[[ PROVIDED DATA open ]]

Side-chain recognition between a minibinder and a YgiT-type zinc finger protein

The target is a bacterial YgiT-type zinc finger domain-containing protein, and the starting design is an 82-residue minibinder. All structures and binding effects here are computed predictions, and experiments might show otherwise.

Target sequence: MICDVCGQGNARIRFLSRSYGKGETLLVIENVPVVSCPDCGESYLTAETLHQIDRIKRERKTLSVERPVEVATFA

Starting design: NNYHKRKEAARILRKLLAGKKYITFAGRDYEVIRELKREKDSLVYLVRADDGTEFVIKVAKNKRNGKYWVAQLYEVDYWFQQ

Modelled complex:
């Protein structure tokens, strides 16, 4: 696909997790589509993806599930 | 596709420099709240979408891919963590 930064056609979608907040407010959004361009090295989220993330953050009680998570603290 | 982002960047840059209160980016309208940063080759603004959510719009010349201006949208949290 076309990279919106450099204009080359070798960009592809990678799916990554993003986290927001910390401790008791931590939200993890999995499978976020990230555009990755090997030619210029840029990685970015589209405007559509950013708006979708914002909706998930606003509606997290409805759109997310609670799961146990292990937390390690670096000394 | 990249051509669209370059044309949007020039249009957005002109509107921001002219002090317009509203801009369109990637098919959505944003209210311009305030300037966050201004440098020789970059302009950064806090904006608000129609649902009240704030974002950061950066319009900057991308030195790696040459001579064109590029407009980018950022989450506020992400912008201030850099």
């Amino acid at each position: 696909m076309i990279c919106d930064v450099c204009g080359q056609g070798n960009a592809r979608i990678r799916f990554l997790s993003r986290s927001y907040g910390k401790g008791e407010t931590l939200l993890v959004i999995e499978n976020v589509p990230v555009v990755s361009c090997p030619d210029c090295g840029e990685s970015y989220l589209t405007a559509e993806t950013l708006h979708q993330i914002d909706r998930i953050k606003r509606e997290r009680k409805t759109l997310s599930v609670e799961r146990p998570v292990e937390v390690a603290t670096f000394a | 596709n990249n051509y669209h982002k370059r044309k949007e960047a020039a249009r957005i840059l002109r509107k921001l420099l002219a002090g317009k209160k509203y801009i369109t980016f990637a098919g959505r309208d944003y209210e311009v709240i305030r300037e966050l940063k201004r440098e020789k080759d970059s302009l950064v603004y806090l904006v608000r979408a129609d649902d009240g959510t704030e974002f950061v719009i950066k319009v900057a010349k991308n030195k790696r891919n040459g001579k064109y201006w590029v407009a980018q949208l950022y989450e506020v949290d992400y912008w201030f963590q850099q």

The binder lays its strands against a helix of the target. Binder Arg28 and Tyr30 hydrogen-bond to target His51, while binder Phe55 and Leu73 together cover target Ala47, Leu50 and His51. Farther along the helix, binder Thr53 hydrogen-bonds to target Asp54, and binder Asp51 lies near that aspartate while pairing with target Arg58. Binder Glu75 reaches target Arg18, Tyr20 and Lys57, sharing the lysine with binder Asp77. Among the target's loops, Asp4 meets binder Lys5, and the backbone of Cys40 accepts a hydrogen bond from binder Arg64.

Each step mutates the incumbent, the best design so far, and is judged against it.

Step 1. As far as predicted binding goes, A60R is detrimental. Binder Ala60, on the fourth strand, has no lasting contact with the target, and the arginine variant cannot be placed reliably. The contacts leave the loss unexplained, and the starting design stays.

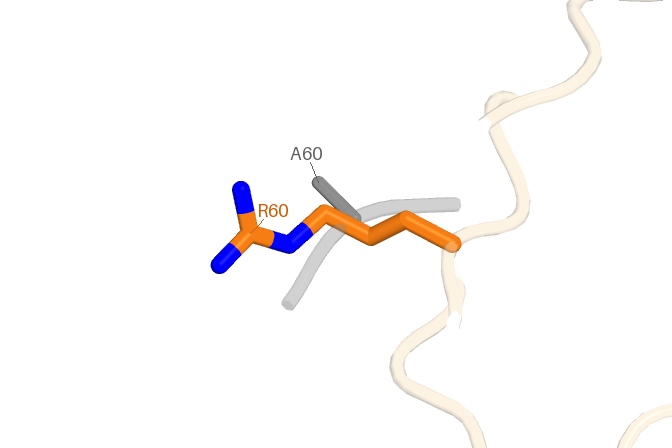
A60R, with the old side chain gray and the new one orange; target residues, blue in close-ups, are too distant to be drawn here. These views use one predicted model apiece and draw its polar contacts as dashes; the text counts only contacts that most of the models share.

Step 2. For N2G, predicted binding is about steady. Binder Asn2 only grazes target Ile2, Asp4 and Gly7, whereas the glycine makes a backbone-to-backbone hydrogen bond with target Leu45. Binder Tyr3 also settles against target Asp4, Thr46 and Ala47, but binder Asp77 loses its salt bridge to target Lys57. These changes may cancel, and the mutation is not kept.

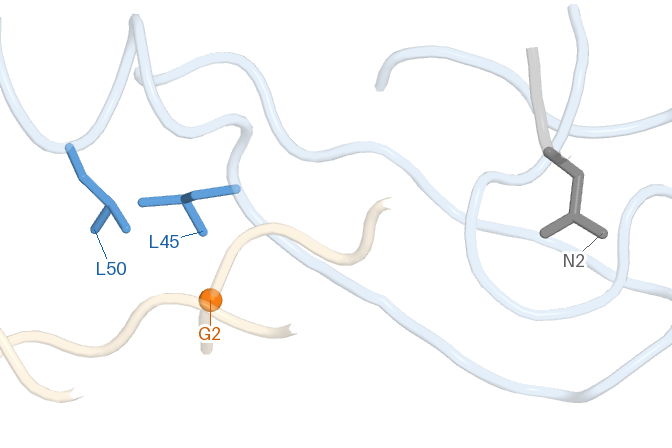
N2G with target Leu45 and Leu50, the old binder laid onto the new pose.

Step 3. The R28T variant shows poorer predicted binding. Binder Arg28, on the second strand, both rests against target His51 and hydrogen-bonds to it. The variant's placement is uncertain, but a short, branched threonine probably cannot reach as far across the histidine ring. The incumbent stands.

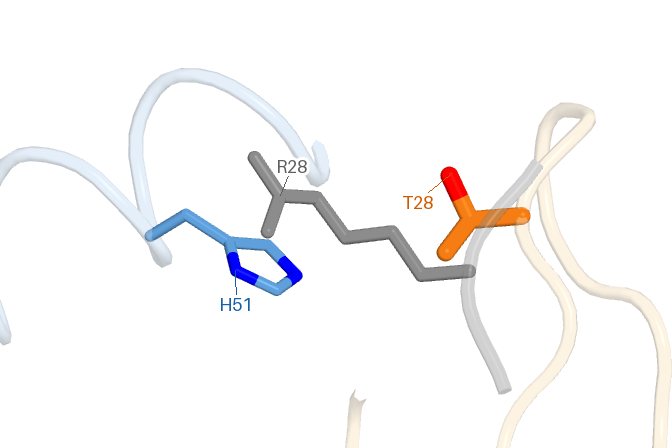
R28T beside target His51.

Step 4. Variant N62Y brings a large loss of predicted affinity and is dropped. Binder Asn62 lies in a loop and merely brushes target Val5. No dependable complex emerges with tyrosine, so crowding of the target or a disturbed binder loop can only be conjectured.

[[ PROVIDED DATA closed ]]

### WORK INSTRUCTIONS
Select every line in the records above that contains the word "finger".

### RESULT OF THIS EXERCISE
Side-chain recognition between a minibinder and a YgiT-type zinc finger protein
The target is a bacterial YgiT-type zinc finger domain-containing protein, and the starting design is an 82-residue minibinder. All structures and binding effects here are computed predictions, and experiments might show otherwise.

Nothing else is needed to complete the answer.